**Exercise**. Start at the line in the entries below that contains "The starting design", stop at the line that contains "structure tokens, strides", and output exactly the lines in that span, both ends included.

(Dataset records)
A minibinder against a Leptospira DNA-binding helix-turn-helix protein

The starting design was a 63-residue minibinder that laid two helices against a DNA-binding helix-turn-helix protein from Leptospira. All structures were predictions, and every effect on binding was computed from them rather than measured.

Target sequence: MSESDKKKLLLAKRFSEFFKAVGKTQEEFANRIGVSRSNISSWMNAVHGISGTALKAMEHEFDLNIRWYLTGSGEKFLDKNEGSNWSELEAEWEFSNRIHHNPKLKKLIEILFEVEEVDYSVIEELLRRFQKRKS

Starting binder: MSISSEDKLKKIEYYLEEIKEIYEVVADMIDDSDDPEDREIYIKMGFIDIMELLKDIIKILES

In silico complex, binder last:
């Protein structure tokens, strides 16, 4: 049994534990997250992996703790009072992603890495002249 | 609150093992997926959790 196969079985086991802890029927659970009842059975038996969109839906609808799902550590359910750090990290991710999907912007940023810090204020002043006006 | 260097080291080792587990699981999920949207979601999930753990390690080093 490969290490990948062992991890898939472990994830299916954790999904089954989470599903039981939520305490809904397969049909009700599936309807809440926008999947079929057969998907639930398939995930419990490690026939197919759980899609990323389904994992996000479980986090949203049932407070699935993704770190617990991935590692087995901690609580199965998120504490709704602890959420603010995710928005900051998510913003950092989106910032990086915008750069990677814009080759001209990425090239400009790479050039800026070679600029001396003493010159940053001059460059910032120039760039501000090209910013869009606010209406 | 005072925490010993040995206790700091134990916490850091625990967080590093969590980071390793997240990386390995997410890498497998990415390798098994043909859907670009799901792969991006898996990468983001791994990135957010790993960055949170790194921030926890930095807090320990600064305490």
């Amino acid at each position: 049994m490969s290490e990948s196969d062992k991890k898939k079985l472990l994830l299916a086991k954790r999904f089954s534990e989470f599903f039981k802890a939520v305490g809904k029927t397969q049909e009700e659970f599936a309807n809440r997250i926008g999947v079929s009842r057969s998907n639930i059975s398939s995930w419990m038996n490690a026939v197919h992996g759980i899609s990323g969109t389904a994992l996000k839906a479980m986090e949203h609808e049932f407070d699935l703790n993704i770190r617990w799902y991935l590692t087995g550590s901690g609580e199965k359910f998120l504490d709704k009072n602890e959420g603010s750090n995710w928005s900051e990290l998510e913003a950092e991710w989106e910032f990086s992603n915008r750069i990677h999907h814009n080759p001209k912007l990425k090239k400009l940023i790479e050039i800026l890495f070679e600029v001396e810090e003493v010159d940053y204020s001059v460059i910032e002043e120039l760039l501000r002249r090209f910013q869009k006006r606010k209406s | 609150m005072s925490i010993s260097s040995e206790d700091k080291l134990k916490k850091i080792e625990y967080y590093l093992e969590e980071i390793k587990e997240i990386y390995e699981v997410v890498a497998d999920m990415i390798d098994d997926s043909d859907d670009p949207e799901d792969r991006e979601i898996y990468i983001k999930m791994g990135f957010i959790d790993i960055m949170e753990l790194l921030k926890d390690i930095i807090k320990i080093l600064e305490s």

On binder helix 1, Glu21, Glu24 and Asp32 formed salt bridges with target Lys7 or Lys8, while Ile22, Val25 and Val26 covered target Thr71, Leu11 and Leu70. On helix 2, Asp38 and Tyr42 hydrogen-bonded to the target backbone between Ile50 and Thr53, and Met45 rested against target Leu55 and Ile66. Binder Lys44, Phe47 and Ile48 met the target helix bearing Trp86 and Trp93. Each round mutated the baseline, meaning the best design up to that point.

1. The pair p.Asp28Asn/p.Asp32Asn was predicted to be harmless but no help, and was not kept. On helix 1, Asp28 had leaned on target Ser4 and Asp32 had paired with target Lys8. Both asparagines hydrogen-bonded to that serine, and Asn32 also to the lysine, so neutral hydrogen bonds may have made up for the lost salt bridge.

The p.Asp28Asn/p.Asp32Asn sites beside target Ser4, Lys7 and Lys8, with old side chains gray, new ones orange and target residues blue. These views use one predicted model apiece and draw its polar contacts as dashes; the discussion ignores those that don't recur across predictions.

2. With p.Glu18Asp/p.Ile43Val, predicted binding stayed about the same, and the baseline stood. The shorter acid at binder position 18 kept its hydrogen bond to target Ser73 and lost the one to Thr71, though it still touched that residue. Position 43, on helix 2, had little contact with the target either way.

**Final answer**.
The starting design was a 63-residue minibinder that laid two helices against a DNA-binding helix-turn-helix protein from Leptospira. All structures were predictions, and every effect on binding was computed from them rather than measured.

Target sequence: MSESDKKKLLLAKRFSEFFKAVGKTQEEFANRIGVSRSNISSWMNAVHGISGTALKAMEHEFDLNIRWYLTGSGEKFLDKNEGSNWSELEAEWEFSNRIHHNPKLKKLIEILFEVEEVDYSVIEELLRRFQKRKS

Starting binder: MSISSEDKLKKIEYYLEEIKEIYEVVADMIDDSDDPEDREIYIKMGFIDIMELLKDIIKILES

In silico complex, binder last:
């Protein structure tokens, strides 16, 4: 049994534990997250992996703790009072992603890495002249 | 609150093992997926959790 196969079985086991802890029927659970009842059975038996969109839906609808799902550590359910750090990290991710999907912007940023810090204020002043006006 | 260097080291080792587990699981999920949207979601999930753990390690080093 490969290490990948062992991890898939472990994830299916954790999904089954989470599903039981939520305490809904397969049909009700599936309807809440926008999947079929057969998907639930398939995930419990490690026939197919759980899609990323389904994992996000479980986090949203049932407070699935993704770190617990991935590692087995901690609580199965998120504490709704602890959420603010995710928005900051998510913003950092989106910032990086915008750069990677814009080759001209990425090239400009790479050039800026070679600029001396003493010159940053001059460059910032120039760039501000090209910013869009606010209406 | 005072925490010993040995206790700091134990916490850091625990967080590093969590980071390793997240990386390995997410890498497998990415390798098994043909859907670009799901792969991006898996990468983001791994990135957010790993960055949170790194921030926890930095807090320990600064305490």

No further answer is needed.